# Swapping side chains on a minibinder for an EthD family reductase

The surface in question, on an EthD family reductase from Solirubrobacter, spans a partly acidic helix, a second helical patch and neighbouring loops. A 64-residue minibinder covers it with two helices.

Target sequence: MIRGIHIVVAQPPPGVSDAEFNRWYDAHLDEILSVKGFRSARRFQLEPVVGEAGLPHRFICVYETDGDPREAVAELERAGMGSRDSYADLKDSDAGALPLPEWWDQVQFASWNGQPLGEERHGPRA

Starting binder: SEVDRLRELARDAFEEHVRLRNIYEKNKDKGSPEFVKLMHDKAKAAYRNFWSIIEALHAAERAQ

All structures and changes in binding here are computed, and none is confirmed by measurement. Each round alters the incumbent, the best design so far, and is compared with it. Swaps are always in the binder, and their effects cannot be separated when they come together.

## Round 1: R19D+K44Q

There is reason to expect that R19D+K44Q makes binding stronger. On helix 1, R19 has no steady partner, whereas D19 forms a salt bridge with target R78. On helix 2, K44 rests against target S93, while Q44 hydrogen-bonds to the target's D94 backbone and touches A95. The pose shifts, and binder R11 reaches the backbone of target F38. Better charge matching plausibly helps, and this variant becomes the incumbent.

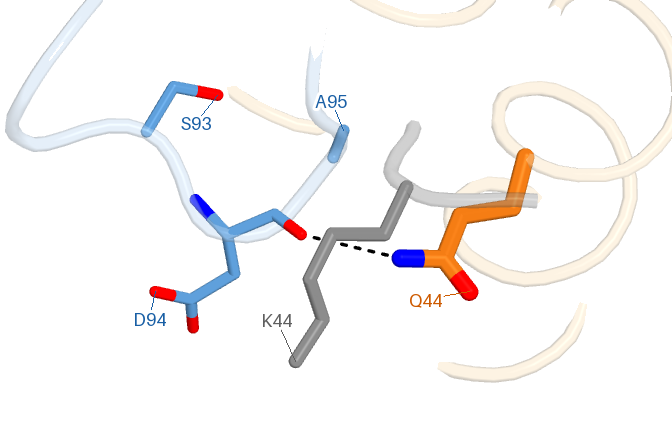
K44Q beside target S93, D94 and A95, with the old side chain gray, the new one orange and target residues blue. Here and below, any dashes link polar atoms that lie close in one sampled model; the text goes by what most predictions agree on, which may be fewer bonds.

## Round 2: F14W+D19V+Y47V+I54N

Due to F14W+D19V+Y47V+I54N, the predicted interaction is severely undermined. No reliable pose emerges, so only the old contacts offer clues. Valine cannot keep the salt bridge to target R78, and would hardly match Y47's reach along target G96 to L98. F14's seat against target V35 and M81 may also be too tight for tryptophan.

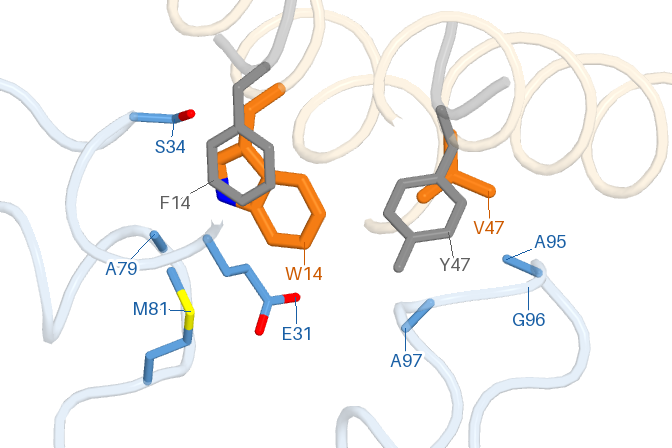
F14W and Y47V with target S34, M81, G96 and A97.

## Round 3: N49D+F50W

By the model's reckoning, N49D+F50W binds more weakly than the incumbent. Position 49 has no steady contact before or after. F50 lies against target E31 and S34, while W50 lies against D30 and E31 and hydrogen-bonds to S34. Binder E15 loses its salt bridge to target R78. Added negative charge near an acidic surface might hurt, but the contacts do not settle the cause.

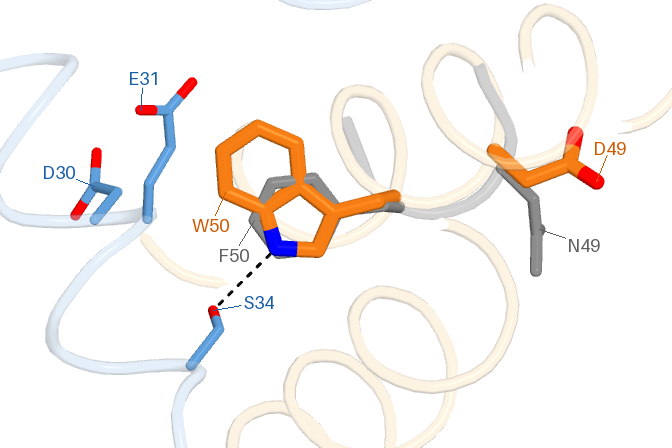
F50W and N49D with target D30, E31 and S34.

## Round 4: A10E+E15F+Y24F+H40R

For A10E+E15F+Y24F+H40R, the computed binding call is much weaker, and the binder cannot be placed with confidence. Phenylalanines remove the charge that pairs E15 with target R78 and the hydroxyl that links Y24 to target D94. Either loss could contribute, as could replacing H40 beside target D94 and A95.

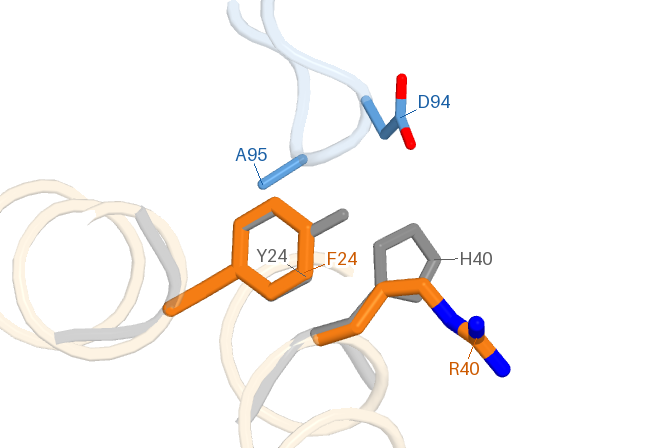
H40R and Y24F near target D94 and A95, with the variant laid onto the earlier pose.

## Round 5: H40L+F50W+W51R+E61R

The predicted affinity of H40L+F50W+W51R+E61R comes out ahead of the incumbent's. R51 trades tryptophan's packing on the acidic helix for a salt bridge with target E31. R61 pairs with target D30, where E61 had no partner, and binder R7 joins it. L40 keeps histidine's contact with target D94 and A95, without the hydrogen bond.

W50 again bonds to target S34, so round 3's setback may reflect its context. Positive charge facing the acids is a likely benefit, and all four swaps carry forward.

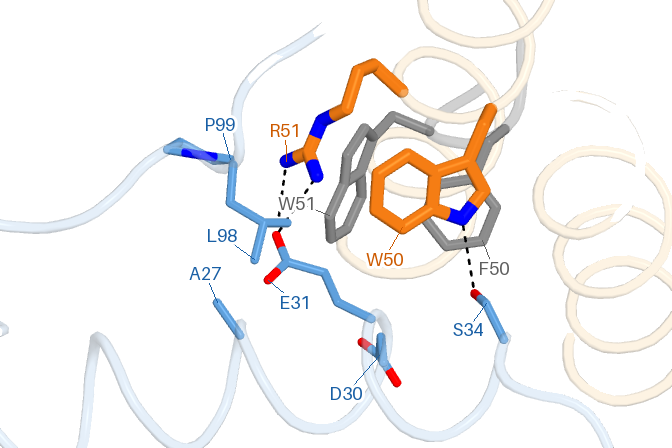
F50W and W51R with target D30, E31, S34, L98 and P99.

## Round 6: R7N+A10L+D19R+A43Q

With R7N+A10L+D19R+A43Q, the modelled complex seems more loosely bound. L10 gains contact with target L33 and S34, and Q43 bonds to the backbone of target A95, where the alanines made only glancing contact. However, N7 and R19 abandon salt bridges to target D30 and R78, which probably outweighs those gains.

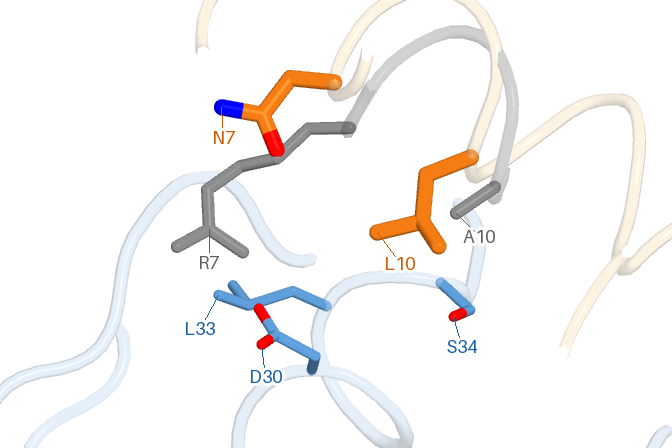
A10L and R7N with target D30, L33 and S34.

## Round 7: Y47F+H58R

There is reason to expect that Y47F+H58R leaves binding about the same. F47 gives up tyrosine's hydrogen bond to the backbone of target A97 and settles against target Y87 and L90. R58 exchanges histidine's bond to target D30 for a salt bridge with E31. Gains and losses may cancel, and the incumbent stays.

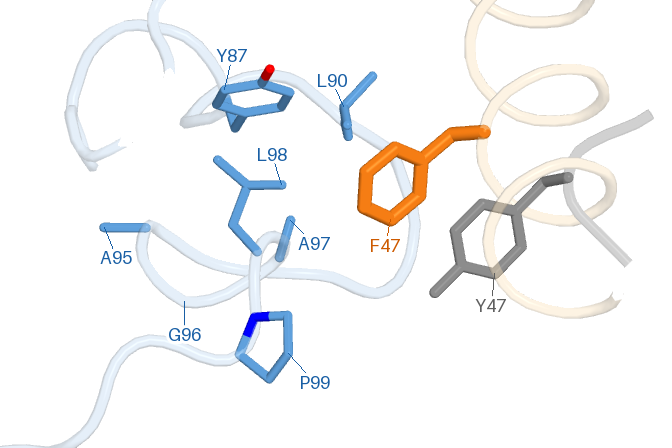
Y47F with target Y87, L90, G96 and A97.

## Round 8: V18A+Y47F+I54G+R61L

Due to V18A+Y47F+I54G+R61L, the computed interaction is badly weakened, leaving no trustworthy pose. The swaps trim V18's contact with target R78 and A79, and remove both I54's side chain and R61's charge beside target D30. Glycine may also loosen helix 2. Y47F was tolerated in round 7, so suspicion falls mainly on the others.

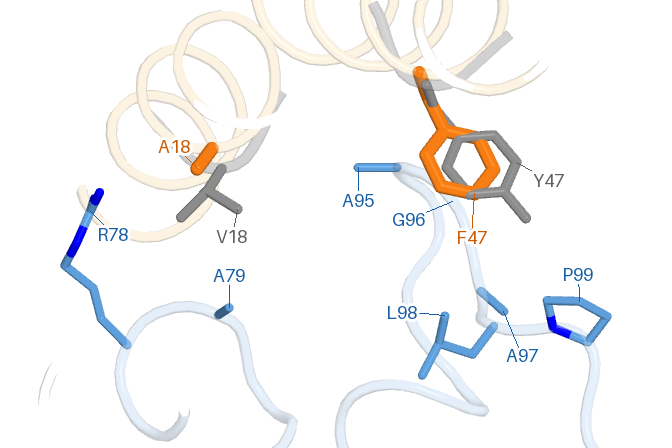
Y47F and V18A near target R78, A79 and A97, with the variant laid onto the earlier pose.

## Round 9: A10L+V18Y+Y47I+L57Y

□ □ □ □ □

» ACTIVITY
Write out, unaltered, the lines from the opening of the listing through the line that includes "There is reason to expect that R19D+K44Q".

» ANSWER TO THE EXERCISE
# Swapping side chains on a minibinder for an EthD family reductase

The surface in question, on an EthD family reductase from Solirubrobacter, spans a partly acidic helix, a second helical patch and neighbouring loops. A 64-residue minibinder covers it with two helices.

Target sequence: MIRGIHIVVAQPPPGVSDAEFNRWYDAHLDEILSVKGFRSARRFQLEPVVGEAGLPHRFICVYETDGDPREAVAELERAGMGSRDSYADLKDSDAGALPLPEWWDQVQFASWNGQPLGEERHGPRA

Starting binder: SEVDRLRELARDAFEEHVRLRNIYEKNKDKGSPEFVKLMHDKAKAAYRNFWSIIEALHAAERAQ

All structures and changes in binding here are computed, and none is confirmed by measurement. Each round alters the incumbent, the best design so far, and is compared with it. Swaps are always in the binder, and their effects cannot be separated when they come together.

## Round 1: R19D+K44Q

There is reason to expect that R19D+K44Q makes binding stronger. On helix 1, R19 has no steady partner, whereas D19 forms a salt bridge with target R78. On helix 2, K44 rests against target S93, while Q44 hydrogen-bonds to the target's D94 backbone and touches A95. The pose shifts, and binder R11 reaches the backbone of target F38. Better charge matching plausibly helps, and this variant becomes the incumbent.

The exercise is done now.